MCAT Prep Overview

The MCAT (Medical College Admission Test) is a standardized, multiple-choice examination designed to assess the examinee's problem solving, critical thinking, and knowledge of science concepts and principles prerequisite to the study of medicine. Scores are reported in Physical Sciences, Verbal Reasoning, and Biological Sciences.

Most U.S. medical schools and many Canadian schools require applicants to submit MCAT exam scores. Many schools do not accept MCAT exam scores that are more than three years old.

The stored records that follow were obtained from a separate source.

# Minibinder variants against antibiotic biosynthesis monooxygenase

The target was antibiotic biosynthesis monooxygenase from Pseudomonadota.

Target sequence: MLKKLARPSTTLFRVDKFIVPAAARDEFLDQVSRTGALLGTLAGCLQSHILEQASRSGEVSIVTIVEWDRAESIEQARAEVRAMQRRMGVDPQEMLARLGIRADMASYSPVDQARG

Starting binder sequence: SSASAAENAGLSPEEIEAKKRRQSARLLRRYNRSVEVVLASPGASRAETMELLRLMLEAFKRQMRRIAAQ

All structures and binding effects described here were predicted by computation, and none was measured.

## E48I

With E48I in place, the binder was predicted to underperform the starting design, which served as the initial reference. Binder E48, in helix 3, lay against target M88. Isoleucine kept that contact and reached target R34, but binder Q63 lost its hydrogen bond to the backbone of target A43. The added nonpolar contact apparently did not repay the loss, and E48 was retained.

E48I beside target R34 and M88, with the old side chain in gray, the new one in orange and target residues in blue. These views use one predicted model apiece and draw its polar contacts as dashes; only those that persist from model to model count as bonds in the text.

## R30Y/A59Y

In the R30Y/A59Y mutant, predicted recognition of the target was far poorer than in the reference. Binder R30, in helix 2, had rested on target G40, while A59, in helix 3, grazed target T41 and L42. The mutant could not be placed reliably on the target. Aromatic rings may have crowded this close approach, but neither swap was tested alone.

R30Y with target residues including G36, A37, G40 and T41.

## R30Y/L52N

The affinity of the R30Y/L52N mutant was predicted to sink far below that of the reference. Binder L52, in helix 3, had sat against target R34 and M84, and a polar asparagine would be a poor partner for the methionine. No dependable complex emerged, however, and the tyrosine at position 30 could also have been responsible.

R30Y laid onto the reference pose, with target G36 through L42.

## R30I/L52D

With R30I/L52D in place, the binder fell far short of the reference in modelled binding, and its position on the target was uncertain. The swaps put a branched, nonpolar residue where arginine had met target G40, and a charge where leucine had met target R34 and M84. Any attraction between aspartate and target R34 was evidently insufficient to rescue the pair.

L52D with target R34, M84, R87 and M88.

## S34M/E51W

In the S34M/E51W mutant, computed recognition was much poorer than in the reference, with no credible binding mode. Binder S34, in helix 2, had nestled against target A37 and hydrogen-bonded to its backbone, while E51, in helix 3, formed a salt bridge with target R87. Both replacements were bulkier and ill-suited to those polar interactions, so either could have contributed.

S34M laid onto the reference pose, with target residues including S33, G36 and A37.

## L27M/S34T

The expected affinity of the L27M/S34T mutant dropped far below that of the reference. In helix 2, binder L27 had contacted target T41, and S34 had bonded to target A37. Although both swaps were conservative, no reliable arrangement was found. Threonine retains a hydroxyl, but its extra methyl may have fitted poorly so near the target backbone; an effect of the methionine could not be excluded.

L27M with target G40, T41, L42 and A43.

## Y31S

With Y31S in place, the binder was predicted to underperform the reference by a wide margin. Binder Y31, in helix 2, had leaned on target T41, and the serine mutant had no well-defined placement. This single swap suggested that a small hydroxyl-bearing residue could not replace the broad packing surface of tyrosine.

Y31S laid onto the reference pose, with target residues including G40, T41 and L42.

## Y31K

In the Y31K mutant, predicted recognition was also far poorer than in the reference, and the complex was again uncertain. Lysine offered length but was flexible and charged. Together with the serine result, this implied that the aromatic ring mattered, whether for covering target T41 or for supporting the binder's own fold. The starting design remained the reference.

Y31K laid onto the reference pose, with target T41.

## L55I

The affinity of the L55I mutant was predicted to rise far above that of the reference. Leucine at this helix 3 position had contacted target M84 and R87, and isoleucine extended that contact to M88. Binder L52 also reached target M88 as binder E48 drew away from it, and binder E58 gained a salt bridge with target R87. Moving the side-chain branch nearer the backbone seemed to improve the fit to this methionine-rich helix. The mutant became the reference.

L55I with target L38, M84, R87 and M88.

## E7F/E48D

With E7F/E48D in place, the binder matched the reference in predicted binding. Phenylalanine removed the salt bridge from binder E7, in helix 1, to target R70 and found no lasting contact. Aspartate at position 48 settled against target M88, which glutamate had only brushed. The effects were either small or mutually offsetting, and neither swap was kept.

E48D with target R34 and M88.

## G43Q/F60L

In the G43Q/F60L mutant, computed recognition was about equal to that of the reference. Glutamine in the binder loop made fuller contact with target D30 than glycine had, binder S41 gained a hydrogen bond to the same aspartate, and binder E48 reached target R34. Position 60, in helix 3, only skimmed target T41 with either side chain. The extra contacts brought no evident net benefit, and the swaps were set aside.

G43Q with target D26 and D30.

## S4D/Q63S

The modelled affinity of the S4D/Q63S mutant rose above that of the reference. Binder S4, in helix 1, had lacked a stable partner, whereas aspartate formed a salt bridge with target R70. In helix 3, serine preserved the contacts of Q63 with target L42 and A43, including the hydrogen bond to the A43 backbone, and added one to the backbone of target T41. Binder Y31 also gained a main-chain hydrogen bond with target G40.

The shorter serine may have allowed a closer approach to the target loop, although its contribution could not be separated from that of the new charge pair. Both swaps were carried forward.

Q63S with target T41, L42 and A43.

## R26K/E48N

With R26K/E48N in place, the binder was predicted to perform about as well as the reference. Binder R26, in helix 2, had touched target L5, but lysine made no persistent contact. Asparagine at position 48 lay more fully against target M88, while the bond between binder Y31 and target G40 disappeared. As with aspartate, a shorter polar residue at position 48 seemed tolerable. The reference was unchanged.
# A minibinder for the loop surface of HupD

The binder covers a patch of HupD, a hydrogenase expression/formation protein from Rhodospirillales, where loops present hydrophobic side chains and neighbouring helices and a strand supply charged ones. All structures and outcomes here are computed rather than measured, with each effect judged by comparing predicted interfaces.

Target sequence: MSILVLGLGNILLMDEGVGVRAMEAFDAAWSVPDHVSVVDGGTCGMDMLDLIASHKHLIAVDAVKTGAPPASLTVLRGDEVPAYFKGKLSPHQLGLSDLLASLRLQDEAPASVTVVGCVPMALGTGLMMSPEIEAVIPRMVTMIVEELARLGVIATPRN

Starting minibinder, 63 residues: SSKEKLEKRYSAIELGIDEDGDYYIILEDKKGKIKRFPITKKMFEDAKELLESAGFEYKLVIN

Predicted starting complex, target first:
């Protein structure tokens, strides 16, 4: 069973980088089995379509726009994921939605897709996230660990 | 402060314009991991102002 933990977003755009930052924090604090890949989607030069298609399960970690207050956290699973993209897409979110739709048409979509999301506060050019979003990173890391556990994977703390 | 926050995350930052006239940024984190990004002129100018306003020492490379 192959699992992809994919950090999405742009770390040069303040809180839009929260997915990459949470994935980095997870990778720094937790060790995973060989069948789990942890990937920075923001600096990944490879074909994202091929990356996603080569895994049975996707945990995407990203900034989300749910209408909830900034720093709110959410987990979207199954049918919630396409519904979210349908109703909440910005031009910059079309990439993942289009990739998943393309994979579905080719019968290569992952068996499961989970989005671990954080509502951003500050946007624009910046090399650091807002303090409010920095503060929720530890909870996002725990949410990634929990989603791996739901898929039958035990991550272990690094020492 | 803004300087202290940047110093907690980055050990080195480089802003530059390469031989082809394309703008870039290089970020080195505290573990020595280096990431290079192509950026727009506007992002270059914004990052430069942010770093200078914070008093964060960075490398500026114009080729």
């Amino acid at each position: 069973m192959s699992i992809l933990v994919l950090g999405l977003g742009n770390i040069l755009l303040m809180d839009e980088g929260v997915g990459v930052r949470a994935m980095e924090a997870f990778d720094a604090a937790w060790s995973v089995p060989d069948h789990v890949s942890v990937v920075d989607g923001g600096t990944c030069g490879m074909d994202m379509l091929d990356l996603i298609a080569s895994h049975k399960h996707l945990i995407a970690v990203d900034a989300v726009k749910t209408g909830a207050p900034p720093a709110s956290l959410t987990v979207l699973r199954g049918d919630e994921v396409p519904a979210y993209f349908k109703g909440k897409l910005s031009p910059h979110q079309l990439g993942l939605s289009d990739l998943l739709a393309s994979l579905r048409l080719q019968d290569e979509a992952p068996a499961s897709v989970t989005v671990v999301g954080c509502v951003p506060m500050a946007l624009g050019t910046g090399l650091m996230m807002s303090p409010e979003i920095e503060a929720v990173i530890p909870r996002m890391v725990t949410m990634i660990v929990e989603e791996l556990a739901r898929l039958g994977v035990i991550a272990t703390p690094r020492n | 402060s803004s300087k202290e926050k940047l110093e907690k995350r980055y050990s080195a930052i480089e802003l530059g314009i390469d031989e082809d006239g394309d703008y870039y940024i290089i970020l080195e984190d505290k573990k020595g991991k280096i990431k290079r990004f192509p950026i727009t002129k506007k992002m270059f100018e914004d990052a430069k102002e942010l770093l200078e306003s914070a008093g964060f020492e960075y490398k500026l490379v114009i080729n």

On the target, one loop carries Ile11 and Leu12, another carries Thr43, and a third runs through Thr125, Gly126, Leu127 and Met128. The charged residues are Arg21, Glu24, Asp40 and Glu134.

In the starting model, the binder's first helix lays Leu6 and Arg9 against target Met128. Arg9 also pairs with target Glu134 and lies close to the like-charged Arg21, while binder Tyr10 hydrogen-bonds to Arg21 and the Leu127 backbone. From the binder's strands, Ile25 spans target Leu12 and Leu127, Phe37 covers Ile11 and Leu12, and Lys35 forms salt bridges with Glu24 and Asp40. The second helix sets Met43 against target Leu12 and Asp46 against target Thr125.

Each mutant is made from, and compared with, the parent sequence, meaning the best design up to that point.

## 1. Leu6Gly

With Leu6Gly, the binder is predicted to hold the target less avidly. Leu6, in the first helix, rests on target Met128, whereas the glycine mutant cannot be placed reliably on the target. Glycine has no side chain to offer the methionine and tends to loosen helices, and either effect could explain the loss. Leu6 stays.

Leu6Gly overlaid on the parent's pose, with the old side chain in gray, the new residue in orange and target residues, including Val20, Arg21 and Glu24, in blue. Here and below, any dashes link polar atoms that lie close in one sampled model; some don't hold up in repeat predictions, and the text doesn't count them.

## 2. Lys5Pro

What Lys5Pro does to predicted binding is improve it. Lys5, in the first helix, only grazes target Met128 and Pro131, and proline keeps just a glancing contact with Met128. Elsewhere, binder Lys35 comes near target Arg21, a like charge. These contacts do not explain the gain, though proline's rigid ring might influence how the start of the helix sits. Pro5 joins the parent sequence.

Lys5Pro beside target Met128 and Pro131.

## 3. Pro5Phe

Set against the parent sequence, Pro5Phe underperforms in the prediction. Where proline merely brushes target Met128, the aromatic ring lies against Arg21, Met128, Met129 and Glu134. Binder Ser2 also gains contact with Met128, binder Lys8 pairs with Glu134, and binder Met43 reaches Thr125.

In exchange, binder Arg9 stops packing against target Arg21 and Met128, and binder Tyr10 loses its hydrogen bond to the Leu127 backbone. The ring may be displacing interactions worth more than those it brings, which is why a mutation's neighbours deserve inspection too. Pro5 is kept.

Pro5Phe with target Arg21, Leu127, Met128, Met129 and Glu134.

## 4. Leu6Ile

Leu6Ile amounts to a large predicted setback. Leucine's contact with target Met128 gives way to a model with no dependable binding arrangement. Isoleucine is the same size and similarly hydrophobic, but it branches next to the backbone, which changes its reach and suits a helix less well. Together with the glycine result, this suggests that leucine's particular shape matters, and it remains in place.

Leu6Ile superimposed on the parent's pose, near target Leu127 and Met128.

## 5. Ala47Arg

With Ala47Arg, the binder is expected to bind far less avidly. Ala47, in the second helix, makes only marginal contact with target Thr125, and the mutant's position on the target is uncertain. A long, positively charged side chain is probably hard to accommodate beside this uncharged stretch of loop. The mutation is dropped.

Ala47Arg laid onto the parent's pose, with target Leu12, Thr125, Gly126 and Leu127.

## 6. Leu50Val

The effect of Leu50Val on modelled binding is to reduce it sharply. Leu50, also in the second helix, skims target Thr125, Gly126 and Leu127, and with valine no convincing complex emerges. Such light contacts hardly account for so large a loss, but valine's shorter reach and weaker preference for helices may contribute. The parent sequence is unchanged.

MCAT Prep Section Comparisons

  Section # Of Questions Time Allowed Details Score Range  
  Section # Of Questions Time Allowed Details Score Range  
  Physical Sciences 52 70 min Tests math skills, physics, and general chemistry 1-15  
  Biological Sciences 52 70 min Tests basic biology and organic chemistry 1-15  
  Verbal Reasoning 40 60 min Similar to reading comprehension sections on other standardized tests, such as the SAT or the ACT 1-15  
  Trial Section (Optional, Unscored) 32 45 min Helps the AAMC determine value of future test questions. Volunteers will receive a $30 Amazon gift card You will recieve feedback on your answers  
  Totals (not including optional section) 144 3 Hours and 20 Minutes   Total Score Range: 3-45  

***Important information: MCAT Content Changes***

What will be different about the MCAT in 2014-January 2015?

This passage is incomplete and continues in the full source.